(Dataset records)
—————

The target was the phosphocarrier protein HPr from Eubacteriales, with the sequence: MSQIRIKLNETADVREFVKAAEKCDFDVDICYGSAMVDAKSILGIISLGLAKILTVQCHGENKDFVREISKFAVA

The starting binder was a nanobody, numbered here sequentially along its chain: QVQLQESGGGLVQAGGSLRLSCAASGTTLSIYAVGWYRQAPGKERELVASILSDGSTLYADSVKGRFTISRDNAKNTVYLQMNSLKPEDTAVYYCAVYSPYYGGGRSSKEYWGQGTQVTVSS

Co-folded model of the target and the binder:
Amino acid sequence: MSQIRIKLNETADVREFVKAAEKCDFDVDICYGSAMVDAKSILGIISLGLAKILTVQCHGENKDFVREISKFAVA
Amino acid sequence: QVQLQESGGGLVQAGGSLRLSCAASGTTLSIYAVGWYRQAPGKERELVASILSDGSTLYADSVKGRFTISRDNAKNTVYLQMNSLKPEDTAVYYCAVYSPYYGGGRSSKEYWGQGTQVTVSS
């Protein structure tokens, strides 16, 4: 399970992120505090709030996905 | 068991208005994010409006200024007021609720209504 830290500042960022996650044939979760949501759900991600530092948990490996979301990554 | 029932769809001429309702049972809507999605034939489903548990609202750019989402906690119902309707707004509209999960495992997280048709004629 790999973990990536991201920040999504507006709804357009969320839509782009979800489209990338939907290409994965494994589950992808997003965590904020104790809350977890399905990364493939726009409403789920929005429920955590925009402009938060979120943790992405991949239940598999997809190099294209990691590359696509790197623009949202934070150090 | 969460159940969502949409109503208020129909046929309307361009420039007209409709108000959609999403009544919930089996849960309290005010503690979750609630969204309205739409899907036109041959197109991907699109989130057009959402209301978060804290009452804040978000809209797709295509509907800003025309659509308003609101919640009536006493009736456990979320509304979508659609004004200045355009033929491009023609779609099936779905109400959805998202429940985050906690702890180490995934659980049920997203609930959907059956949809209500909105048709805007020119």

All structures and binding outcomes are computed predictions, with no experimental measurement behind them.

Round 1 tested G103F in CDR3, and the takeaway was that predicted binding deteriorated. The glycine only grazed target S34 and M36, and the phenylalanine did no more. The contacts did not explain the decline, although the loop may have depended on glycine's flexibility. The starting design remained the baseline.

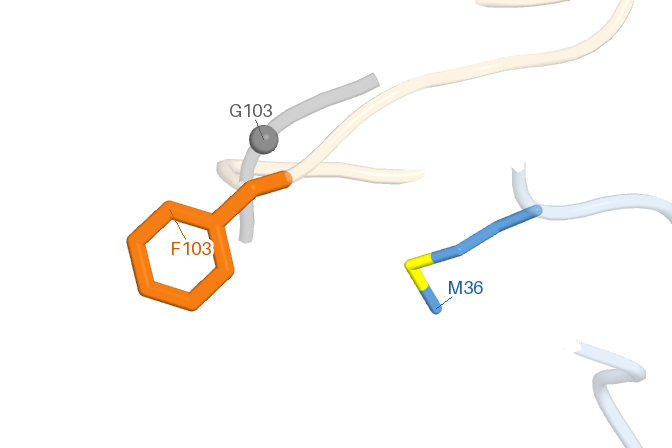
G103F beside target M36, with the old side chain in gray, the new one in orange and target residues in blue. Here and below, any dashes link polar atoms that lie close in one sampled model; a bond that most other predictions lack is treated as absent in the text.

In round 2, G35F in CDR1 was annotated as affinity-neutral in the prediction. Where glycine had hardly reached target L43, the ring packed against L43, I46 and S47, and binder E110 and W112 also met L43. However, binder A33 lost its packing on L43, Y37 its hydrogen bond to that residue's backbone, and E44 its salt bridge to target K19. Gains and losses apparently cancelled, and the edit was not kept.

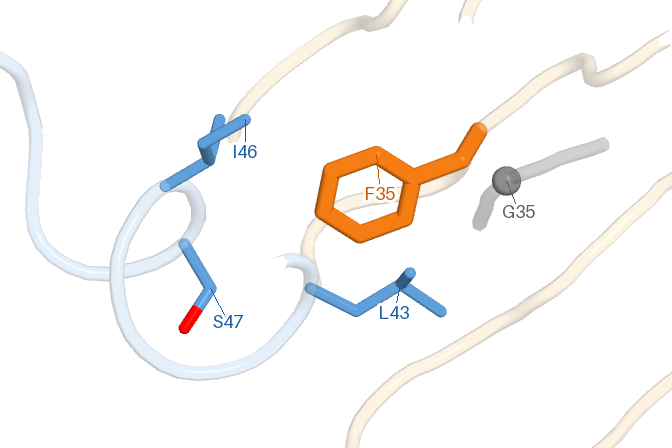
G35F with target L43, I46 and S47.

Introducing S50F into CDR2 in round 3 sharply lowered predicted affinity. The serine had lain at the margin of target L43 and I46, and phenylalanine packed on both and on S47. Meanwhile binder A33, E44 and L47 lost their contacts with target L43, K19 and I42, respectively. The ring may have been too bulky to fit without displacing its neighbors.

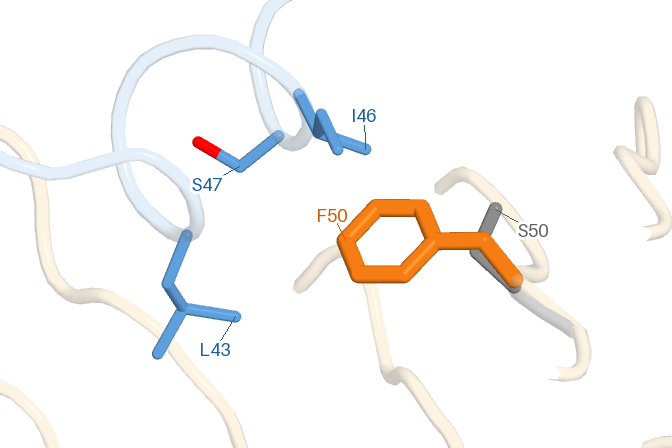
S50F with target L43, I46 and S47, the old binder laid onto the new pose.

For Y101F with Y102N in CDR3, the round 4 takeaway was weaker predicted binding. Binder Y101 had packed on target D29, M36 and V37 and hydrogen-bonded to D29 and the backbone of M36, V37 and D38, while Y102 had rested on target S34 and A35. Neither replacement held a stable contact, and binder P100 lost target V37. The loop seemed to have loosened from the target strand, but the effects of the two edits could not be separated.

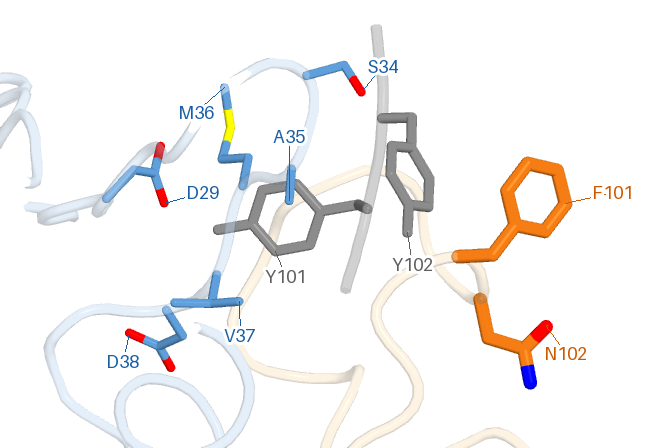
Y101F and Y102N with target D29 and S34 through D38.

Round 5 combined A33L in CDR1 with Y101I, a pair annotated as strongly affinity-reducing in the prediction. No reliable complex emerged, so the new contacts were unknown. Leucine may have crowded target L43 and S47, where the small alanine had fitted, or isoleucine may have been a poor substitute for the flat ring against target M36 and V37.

—————

Repeat all entries exactly, pictures excluded.

Expected output:
The target was the phosphocarrier protein HPr from Eubacteriales, with the sequence: MSQIRIKLNETADVREFVKAAEKCDFDVDICYGSAMVDAKSILGIISLGLAKILTVQCHGENKDFVREISKFAVA

The starting binder was a nanobody, numbered here sequentially along its chain: QVQLQESGGGLVQAGGSLRLSCAASGTTLSIYAVGWYRQAPGKERELVASILSDGSTLYADSVKGRFTISRDNAKNTVYLQMNSLKPEDTAVYYCAVYSPYYGGGRSSKEYWGQGTQVTVSS

Co-folded model of the target and the binder:
Amino acid sequence: MSQIRIKLNETADVREFVKAAEKCDFDVDICYGSAMVDAKSILGIISLGLAKILTVQCHGENKDFVREISKFAVA
Amino acid sequence: QVQLQESGGGLVQAGGSLRLSCAASGTTLSIYAVGWYRQAPGKERELVASILSDGSTLYADSVKGRFTISRDNAKNTVYLQMNSLKPEDTAVYYCAVYSPYYGGGRSSKEYWGQGTQVTVSS
């Protein structure tokens, strides 16, 4: 399970992120505090709030996905 | 068991208005994010409006200024007021609720209504 830290500042960022996650044939979760949501759900991600530092948990490996979301990554 | 029932769809001429309702049972809507999605034939489903548990609202750019989402906690119902309707707004509209999960495992997280048709004629 790999973990990536991201920040999504507006709804357009969320839509782009979800489209990338939907290409994965494994589950992808997003965590904020104790809350977890399905990364493939726009409403789920929005429920955590925009402009938060979120943790992405991949239940598999997809190099294209990691590359696509790197623009949202934070150090 | 969460159940969502949409109503208020129909046929309307361009420039007209409709108000959609999403009544919930089996849960309290005010503690979750609630969204309205739409899907036109041959197109991907699109989130057009959402209301978060804290009452804040978000809209797709295509509907800003025309659509308003609101919640009536006493009736456990979320509304979508659609004004200045355009033929491009023609779609099936779905109400959805998202429940985050906690702890180490995934659980049920997203609930959907059956949809209500909105048709805007020119």

All structures and binding outcomes are computed predictions, with no experimental measurement behind them.

Round 1 tested G103F in CDR3, and the takeaway was that predicted binding deteriorated. The glycine only grazed target S34 and M36, and the phenylalanine did no more. The contacts did not explain the decline, although the loop may have depended on glycine's flexibility. The starting design remained the baseline.

G103F beside target M36, with the old side chain in gray, the new one in orange and target residues in blue. Here and below, any dashes link polar atoms that lie close in one sampled model; a bond that most other predictions lack is treated as absent in the text.

In round 2, G35F in CDR1 was annotated as affinity-neutral in the prediction. Where glycine had hardly reached target L43, the ring packed against L43, I46 and S47, and binder E110 and W112 also met L43. However, binder A33 lost its packing on L43, Y37 its hydrogen bond to that residue's backbone, and E44 its salt bridge to target K19. Gains and losses apparently cancelled, and the edit was not kept.

G35F with target L43, I46 and S47.

Introducing S50F into CDR2 in round 3 sharply lowered predicted affinity. The serine had lain at the margin of target L43 and I46, and phenylalanine packed on both and on S47. Meanwhile binder A33, E44 and L47 lost their contacts with target L43, K19 and I42, respectively. The ring may have been too bulky to fit without displacing its neighbors.

S50F with target L43, I46 and S47, the old binder laid onto the new pose.

For Y101F with Y102N in CDR3, the round 4 takeaway was weaker predicted binding. Binder Y101 had packed on target D29, M36 and V37 and hydrogen-bonded to D29 and the backbone of M36, V37 and D38, while Y102 had rested on target S34 and A35. Neither replacement held a stable contact, and binder P100 lost target V37. The loop seemed to have loosened from the target strand, but the effects of the two edits could not be separated.

Y101F and Y102N with target D29 and S34 through D38.

Round 5 combined A33L in CDR1 with Y101I, a pair annotated as strongly affinity-reducing in the prediction. No reliable complex emerged, so the new contacts were unknown. Leucine may have crowded target L43 and S47, where the small alanine had fitted, or isoleucine may have been a poor substitute for the flat ring against target M36 and V37.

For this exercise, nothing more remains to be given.